REQUIRED WORK:
What is needed is an exact copy of all the data.
━━ DATA FOR REVIEW
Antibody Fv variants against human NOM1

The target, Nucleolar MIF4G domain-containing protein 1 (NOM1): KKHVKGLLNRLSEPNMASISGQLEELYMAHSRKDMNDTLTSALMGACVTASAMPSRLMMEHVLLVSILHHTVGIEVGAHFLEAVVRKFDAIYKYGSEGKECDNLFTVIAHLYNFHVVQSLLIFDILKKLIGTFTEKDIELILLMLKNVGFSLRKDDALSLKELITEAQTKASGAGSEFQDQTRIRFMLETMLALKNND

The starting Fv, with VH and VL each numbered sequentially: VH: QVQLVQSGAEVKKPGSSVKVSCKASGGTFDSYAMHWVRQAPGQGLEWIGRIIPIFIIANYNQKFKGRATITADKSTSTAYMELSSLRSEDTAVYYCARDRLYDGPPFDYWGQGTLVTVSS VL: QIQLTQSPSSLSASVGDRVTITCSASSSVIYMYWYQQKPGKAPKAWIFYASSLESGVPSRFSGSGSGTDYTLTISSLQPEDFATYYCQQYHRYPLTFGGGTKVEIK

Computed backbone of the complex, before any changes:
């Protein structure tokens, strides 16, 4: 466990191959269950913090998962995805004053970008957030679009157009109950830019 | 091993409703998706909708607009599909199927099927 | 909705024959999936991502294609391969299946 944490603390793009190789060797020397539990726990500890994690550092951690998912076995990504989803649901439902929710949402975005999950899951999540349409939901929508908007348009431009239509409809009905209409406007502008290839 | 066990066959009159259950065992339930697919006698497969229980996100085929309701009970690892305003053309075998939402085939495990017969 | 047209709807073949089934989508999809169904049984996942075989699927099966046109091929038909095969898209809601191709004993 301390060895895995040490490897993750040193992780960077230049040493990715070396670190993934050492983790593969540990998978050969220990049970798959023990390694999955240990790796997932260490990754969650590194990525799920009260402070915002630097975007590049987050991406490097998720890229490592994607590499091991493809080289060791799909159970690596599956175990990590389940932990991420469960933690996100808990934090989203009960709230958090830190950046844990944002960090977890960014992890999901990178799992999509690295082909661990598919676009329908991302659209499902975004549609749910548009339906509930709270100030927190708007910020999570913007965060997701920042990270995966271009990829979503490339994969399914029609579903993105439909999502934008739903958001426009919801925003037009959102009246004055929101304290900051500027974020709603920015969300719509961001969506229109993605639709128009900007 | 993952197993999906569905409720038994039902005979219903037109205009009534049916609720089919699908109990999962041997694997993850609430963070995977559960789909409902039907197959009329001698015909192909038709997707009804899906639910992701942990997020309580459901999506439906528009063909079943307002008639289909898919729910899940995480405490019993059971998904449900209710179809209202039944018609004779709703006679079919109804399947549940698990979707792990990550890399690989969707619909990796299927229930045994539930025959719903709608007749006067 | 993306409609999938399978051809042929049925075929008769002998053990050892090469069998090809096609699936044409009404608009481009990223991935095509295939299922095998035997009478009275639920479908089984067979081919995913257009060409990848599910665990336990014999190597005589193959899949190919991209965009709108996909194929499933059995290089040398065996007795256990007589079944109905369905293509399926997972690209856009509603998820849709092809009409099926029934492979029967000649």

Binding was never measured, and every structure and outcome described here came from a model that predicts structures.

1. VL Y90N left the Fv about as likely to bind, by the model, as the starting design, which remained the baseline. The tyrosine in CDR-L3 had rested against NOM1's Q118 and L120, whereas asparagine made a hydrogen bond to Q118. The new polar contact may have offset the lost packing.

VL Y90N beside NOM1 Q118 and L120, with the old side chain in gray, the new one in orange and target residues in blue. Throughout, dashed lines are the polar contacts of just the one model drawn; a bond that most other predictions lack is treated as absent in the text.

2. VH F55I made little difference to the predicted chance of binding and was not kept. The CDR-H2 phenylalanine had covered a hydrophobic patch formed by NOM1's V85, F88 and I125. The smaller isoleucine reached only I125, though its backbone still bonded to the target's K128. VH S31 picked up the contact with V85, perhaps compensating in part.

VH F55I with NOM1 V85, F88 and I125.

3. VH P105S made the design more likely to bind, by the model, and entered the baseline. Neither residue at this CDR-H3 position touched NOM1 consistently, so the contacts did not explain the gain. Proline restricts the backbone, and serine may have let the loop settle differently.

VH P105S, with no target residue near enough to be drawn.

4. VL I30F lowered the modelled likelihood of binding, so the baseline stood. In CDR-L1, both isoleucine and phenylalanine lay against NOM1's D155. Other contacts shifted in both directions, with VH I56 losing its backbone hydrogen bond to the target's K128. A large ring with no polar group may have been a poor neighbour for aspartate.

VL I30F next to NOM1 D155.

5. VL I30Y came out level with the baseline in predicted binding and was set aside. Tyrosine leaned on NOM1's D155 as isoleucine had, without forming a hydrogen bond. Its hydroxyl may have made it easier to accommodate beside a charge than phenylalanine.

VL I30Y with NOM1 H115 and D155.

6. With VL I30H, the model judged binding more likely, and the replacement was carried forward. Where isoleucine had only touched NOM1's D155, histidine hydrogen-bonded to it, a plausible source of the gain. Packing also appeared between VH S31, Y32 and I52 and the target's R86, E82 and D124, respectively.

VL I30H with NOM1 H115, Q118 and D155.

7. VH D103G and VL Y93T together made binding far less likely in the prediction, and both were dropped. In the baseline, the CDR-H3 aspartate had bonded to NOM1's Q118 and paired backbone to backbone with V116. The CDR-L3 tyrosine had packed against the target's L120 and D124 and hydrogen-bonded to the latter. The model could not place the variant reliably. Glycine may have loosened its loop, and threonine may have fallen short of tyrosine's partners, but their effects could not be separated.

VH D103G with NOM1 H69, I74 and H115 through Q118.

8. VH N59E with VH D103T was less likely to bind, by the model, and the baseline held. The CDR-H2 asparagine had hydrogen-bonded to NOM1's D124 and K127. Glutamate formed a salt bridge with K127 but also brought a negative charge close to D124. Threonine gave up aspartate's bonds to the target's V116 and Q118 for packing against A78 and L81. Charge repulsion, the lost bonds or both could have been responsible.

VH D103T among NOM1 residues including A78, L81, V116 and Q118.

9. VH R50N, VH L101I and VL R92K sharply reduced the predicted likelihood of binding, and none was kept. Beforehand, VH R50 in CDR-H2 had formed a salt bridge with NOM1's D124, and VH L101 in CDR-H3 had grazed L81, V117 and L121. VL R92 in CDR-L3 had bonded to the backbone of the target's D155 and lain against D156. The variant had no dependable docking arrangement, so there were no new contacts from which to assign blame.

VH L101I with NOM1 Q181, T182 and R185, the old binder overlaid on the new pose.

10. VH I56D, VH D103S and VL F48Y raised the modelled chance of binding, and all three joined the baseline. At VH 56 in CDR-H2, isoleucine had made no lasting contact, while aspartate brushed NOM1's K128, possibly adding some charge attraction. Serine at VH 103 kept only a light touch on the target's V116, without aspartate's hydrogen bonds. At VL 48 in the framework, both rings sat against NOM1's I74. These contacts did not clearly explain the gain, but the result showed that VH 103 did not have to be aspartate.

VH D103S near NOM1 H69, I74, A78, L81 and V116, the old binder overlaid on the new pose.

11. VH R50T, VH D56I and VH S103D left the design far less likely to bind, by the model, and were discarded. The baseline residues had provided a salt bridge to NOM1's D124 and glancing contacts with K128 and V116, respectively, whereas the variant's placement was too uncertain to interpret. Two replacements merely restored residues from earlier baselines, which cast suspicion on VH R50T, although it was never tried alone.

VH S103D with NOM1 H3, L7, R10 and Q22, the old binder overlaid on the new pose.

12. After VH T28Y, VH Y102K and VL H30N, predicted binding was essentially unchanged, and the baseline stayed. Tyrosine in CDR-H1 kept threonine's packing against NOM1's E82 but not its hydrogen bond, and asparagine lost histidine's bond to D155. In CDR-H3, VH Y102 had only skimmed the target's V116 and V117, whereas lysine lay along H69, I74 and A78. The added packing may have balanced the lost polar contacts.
━━━━
REPLY:
Antibody Fv variants against human NOM1

The target, Nucleolar MIF4G domain-containing protein 1 (NOM1): KKHVKGLLNRLSEPNMASISGQLEELYMAHSRKDMNDTLTSALMGACVTASAMPSRLMMEHVLLVSILHHTVGIEVGAHFLEAVVRKFDAIYKYGSEGKECDNLFTVIAHLYNFHVVQSLLIFDILKKLIGTFTEKDIELILLMLKNVGFSLRKDDALSLKELITEAQTKASGAGSEFQDQTRIRFMLETMLALKNND

The starting Fv, with VH and VL each numbered sequentially: VH: QVQLVQSGAEVKKPGSSVKVSCKASGGTFDSYAMHWVRQAPGQGLEWIGRIIPIFIIANYNQKFKGRATITADKSTSTAYMELSSLRSEDTAVYYCARDRLYDGPPFDYWGQGTLVTVSS VL: QIQLTQSPSSLSASVGDRVTITCSASSSVIYMYWYQQKPGKAPKAWIFYASSLESGVPSRFSGSGSGTDYTLTISSLQPEDFATYYCQQYHRYPLTFGGGTKVEIK

Computed backbone of the complex, before any changes:
């Protein structure tokens, strides 16, 4: 466990191959269950913090998962995805004053970008957030679009157009109950830019 | 091993409703998706909708607009599909199927099927 | 909705024959999936991502294609391969299946 944490603390793009190789060797020397539990726990500890994690550092951690998912076995990504989803649901439902929710949402975005999950899951999540349409939901929508908007348009431009239509409809009905209409406007502008290839 | 066990066959009159259950065992339930697919006698497969229980996100085929309701009970690892305003053309075998939402085939495990017969 | 047209709807073949089934989508999809169904049984996942075989699927099966046109091929038909095969898209809601191709004993 301390060895895995040490490897993750040193992780960077230049040493990715070396670190993934050492983790593969540990998978050969220990049970798959023990390694999955240990790796997932260490990754969650590194990525799920009260402070915002630097975007590049987050991406490097998720890229490592994607590499091991493809080289060791799909159970690596599956175990990590389940932990991420469960933690996100808990934090989203009960709230958090830190950046844990944002960090977890960014992890999901990178799992999509690295082909661990598919676009329908991302659209499902975004549609749910548009339906509930709270100030927190708007910020999570913007965060997701920042990270995966271009990829979503490339994969399914029609579903993105439909999502934008739903958001426009919801925003037009959102009246004055929101304290900051500027974020709603920015969300719509961001969506229109993605639709128009900007 | 993952197993999906569905409720038994039902005979219903037109205009009534049916609720089919699908109990999962041997694997993850609430963070995977559960789909409902039907197959009329001698015909192909038709997707009804899906639910992701942990997020309580459901999506439906528009063909079943307002008639289909898919729910899940995480405490019993059971998904449900209710179809209202039944018609004779709703006679079919109804399947549940698990979707792990990550890399690989969707619909990796299927229930045994539930025959719903709608007749006067 | 993306409609999938399978051809042929049925075929008769002998053990050892090469069998090809096609699936044409009404608009481009990223991935095509295939299922095998035997009478009275639920479908089984067979081919995913257009060409990848599910665990336990014999190597005589193959899949190919991209965009709108996909194929499933059995290089040398065996007795256990007589079944109905369905293509399926997972690209856009509603998820849709092809009409099926029934492979029967000649």

Binding was never measured, and every structure and outcome described here came from a model that predicts structures.

1. VL Y90N left the Fv about as likely to bind, by the model, as the starting design, which remained the baseline. The tyrosine in CDR-L3 had rested against NOM1's Q118 and L120, whereas asparagine made a hydrogen bond to Q118. The new polar contact may have offset the lost packing.

VL Y90N beside NOM1 Q118 and L120, with the old side chain in gray, the new one in orange and target residues in blue. Throughout, dashed lines are the polar contacts of just the one model drawn; a bond that most other predictions lack is treated as absent in the text.

2. VH F55I made little difference to the predicted chance of binding and was not kept. The CDR-H2 phenylalanine had covered a hydrophobic patch formed by NOM1's V85, F88 and I125. The smaller isoleucine reached only I125, though its backbone still bonded to the target's K128. VH S31 picked up the contact with V85, perhaps compensating in part.

VH F55I with NOM1 V85, F88 and I125.

3. VH P105S made the design more likely to bind, by the model, and entered the baseline. Neither residue at this CDR-H3 position touched NOM1 consistently, so the contacts did not explain the gain. Proline restricts the backbone, and serine may have let the loop settle differently.

VH P105S, with no target residue near enough to be drawn.

4. VL I30F lowered the modelled likelihood of binding, so the baseline stood. In CDR-L1, both isoleucine and phenylalanine lay against NOM1's D155. Other contacts shifted in both directions, with VH I56 losing its backbone hydrogen bond to the target's K128. A large ring with no polar group may have been a poor neighbour for aspartate.

VL I30F next to NOM1 D155.

5. VL I30Y came out level with the baseline in predicted binding and was set aside. Tyrosine leaned on NOM1's D155 as isoleucine had, without forming a hydrogen bond. Its hydroxyl may have made it easier to accommodate beside a charge than phenylalanine.

VL I30Y with NOM1 H115 and D155.

6. With VL I30H, the model judged binding more likely, and the replacement was carried forward. Where isoleucine had only touched NOM1's D155, histidine hydrogen-bonded to it, a plausible source of the gain. Packing also appeared between VH S31, Y32 and I52 and the target's R86, E82 and D124, respectively.

VL I30H with NOM1 H115, Q118 and D155.

7. VH D103G and VL Y93T together made binding far less likely in the prediction, and both were dropped. In the baseline, the CDR-H3 aspartate had bonded to NOM1's Q118 and paired backbone to backbone with V116. The CDR-L3 tyrosine had packed against the target's L120 and D124 and hydrogen-bonded to the latter. The model could not place the variant reliably. Glycine may have loosened its loop, and threonine may have fallen short of tyrosine's partners, but their effects could not be separated.

VH D103G with NOM1 H69, I74 and H115 through Q118.

8. VH N59E with VH D103T was less likely to bind, by the model, and the baseline held. The CDR-H2 asparagine had hydrogen-bonded to NOM1's D124 and K127. Glutamate formed a salt bridge with K127 but also brought a negative charge close to D124. Threonine gave up aspartate's bonds to the target's V116 and Q118 for packing against A78 and L81. Charge repulsion, the lost bonds or both could have been responsible.

VH D103T among NOM1 residues including A78, L81, V116 and Q118.

9. VH R50N, VH L101I and VL R92K sharply reduced the predicted likelihood of binding, and none was kept. Beforehand, VH R50 in CDR-H2 had formed a salt bridge with NOM1's D124, and VH L101 in CDR-H3 had grazed L81, V117 and L121. VL R92 in CDR-L3 had bonded to the backbone of the target's D155 and lain against D156. The variant had no dependable docking arrangement, so there were no new contacts from which to assign blame.

VH L101I with NOM1 Q181, T182 and R185, the old binder overlaid on the new pose.

10. VH I56D, VH D103S and VL F48Y raised the modelled chance of binding, and all three joined the baseline. At VH 56 in CDR-H2, isoleucine had made no lasting contact, while aspartate brushed NOM1's K128, possibly adding some charge attraction. Serine at VH 103 kept only a light touch on the target's V116, without aspartate's hydrogen bonds. At VL 48 in the framework, both rings sat against NOM1's I74. These contacts did not clearly explain the gain, but the result showed that VH 103 did not have to be aspartate.

VH D103S near NOM1 H69, I74, A78, L81 and V116, the old binder overlaid on the new pose.

11. VH R50T, VH D56I and VH S103D left the design far less likely to bind, by the model, and were discarded. The baseline residues had provided a salt bridge to NOM1's D124 and glancing contacts with K128 and V116, respectively, whereas the variant's placement was too uncertain to interpret. Two replacements merely restored residues from earlier baselines, which cast suspicion on VH R50T, although it was never tried alone.

VH S103D with NOM1 H3, L7, R10 and Q22, the old binder overlaid on the new pose.

12. After VH T28Y, VH Y102K and VL H30N, predicted binding was essentially unchanged, and the baseline stayed. Tyrosine in CDR-H1 kept threonine's packing against NOM1's E82 but not its hydrogen bond, and asparagine lost histidine's bond to D155. In CDR-H3, VH Y102 had only skimmed the target's V116 and V117, whereas lysine lay along H69, I74 and A78. The added packing may have balanced the lost polar contacts.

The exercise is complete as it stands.